■ **PROMPT**
Where does the word "single" appear in the data? Copy every line that holds it.

■ **Source records**
*** Begin section ***
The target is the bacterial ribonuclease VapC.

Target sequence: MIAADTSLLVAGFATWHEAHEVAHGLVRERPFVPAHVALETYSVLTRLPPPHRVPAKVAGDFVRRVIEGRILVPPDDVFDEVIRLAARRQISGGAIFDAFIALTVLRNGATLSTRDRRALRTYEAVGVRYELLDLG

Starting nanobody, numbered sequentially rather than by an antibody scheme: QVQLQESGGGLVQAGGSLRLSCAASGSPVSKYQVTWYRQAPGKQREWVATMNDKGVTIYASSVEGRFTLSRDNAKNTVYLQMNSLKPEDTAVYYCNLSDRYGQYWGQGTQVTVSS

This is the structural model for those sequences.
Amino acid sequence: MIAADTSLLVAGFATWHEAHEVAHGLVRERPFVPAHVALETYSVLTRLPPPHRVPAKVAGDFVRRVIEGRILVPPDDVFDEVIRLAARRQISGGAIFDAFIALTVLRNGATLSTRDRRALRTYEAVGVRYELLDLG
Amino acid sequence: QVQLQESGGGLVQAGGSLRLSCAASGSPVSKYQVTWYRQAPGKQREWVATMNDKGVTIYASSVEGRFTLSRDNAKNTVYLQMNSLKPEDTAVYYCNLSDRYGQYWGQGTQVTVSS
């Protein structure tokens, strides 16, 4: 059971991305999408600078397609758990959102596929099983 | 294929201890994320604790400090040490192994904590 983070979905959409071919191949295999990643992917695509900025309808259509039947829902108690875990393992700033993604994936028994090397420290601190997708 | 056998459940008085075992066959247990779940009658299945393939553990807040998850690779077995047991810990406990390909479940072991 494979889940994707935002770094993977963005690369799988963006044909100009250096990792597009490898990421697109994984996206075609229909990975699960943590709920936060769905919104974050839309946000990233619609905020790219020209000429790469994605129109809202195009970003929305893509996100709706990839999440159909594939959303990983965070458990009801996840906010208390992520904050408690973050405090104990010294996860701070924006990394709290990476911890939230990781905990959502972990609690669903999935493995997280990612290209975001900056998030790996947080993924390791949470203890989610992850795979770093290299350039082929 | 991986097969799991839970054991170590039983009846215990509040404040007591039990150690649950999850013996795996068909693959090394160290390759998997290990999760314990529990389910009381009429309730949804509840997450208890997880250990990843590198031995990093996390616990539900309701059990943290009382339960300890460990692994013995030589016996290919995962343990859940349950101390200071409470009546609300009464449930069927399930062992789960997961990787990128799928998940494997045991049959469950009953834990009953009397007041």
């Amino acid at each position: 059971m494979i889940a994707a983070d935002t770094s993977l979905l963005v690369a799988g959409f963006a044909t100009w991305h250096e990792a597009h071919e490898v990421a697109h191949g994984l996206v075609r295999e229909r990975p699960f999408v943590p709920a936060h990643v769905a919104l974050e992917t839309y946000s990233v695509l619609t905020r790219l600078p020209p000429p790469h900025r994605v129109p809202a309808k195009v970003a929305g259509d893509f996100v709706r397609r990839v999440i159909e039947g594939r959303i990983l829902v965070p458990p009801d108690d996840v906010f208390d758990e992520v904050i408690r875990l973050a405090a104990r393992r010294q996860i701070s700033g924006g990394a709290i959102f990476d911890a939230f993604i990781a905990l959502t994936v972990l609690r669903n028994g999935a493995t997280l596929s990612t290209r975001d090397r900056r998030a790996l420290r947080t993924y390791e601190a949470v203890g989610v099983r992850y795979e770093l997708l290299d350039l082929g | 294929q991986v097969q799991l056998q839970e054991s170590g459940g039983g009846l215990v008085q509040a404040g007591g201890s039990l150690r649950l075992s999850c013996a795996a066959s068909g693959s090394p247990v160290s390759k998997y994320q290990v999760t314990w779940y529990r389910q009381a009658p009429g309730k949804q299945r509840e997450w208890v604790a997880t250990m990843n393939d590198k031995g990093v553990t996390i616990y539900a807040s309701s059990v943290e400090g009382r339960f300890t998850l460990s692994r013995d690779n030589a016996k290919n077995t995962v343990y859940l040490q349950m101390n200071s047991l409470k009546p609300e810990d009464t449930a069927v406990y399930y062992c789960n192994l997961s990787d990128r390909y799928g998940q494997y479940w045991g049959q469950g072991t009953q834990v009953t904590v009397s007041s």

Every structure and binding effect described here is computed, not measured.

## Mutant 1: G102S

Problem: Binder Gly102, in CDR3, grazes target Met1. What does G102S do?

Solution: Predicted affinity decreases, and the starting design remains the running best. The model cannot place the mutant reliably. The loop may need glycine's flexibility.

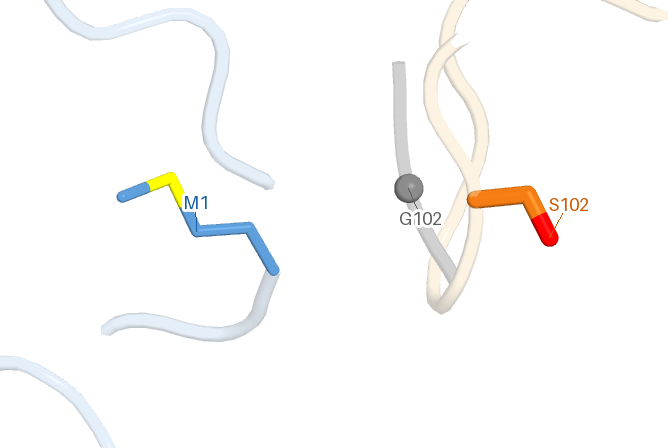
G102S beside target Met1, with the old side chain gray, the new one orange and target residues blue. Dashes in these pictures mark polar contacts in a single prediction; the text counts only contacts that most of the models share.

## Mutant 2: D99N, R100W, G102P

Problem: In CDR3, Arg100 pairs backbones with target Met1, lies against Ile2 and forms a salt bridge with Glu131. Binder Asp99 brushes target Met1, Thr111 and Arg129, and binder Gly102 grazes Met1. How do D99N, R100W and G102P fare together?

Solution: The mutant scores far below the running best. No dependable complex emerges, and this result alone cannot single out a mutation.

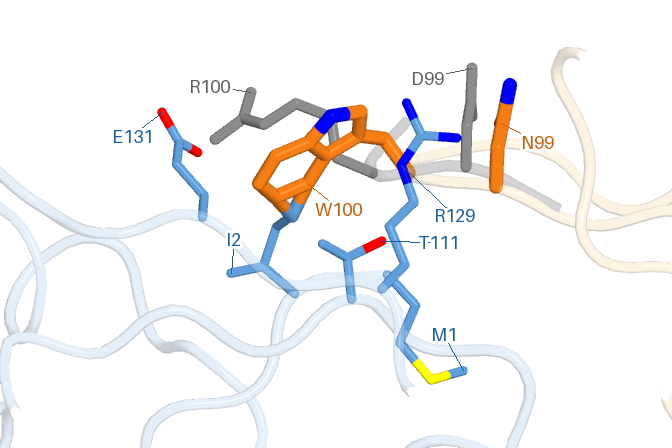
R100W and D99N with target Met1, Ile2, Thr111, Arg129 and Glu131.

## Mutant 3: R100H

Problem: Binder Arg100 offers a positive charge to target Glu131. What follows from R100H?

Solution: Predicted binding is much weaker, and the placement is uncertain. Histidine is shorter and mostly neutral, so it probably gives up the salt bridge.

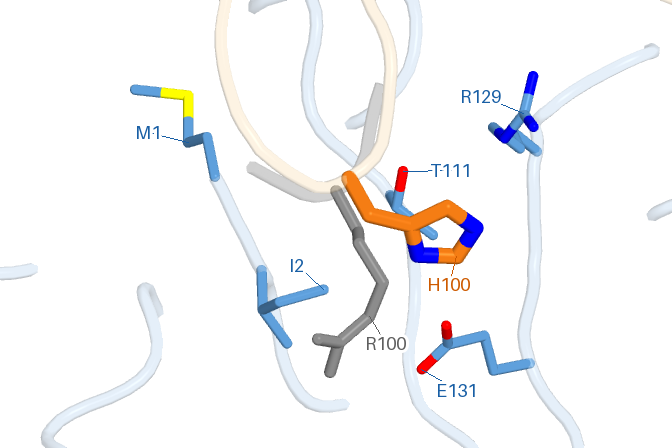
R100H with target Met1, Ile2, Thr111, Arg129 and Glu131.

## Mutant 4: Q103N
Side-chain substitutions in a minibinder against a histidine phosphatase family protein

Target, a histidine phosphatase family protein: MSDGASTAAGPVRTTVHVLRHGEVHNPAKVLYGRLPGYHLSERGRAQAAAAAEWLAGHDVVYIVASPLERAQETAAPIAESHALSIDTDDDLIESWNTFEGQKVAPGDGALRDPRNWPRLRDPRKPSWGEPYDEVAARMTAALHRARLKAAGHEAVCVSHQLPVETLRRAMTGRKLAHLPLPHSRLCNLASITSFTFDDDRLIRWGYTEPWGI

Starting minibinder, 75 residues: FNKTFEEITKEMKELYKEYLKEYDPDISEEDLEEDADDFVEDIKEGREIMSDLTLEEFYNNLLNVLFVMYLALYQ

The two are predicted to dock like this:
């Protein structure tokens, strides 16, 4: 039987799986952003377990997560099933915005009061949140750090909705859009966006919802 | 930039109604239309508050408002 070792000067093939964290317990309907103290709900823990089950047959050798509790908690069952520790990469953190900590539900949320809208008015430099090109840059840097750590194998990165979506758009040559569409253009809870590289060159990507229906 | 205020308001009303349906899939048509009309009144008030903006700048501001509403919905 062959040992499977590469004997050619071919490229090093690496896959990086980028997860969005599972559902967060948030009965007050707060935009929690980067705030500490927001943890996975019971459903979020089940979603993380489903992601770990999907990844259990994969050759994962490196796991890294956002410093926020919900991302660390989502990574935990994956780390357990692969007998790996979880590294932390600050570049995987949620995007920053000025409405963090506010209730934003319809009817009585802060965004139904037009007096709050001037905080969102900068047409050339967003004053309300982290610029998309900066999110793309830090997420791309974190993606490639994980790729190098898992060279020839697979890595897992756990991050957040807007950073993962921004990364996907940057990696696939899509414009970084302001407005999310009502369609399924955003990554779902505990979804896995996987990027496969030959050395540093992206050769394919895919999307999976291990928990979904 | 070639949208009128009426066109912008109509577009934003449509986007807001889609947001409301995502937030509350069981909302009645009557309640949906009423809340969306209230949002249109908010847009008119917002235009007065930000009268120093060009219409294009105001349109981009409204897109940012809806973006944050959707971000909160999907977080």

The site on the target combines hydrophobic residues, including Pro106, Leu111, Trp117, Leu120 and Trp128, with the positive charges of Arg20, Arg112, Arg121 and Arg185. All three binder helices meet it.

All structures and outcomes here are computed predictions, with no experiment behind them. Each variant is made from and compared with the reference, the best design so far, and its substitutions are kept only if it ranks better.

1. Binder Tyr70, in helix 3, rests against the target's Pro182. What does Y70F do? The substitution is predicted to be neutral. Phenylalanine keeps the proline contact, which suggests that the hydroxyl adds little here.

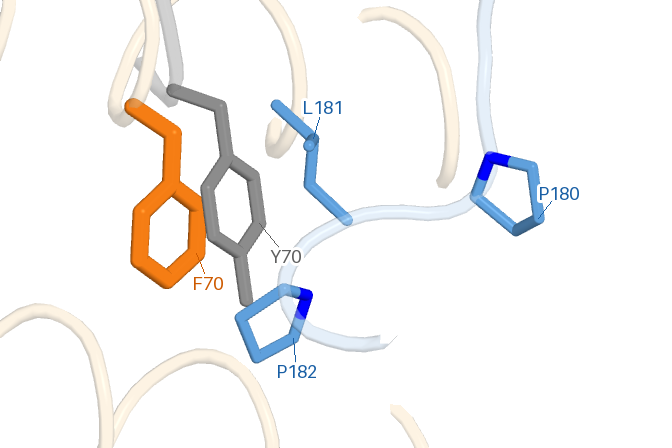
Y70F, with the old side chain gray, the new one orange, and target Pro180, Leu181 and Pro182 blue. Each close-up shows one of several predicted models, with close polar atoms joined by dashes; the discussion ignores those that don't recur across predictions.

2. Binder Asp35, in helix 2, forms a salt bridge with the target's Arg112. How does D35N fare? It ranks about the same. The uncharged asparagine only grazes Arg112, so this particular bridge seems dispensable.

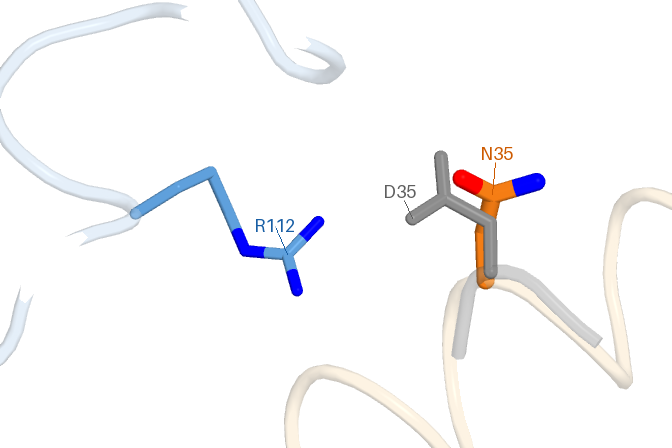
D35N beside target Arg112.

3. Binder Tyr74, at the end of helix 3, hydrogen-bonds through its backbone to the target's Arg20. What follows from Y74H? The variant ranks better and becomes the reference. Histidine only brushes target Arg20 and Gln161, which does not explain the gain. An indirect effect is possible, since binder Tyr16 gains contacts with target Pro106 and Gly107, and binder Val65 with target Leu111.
*** End section ***
■ **WRITTEN ANSWER**
G102S beside target Met1, with the old side chain gray, the new one orange and target residues blue. Dashes in these pictures mark polar contacts in a single prediction; the text counts only contacts that most of the models share.
Solution: The mutant scores far below the running best. No dependable complex emerges, and this result alone cannot single out a mutation.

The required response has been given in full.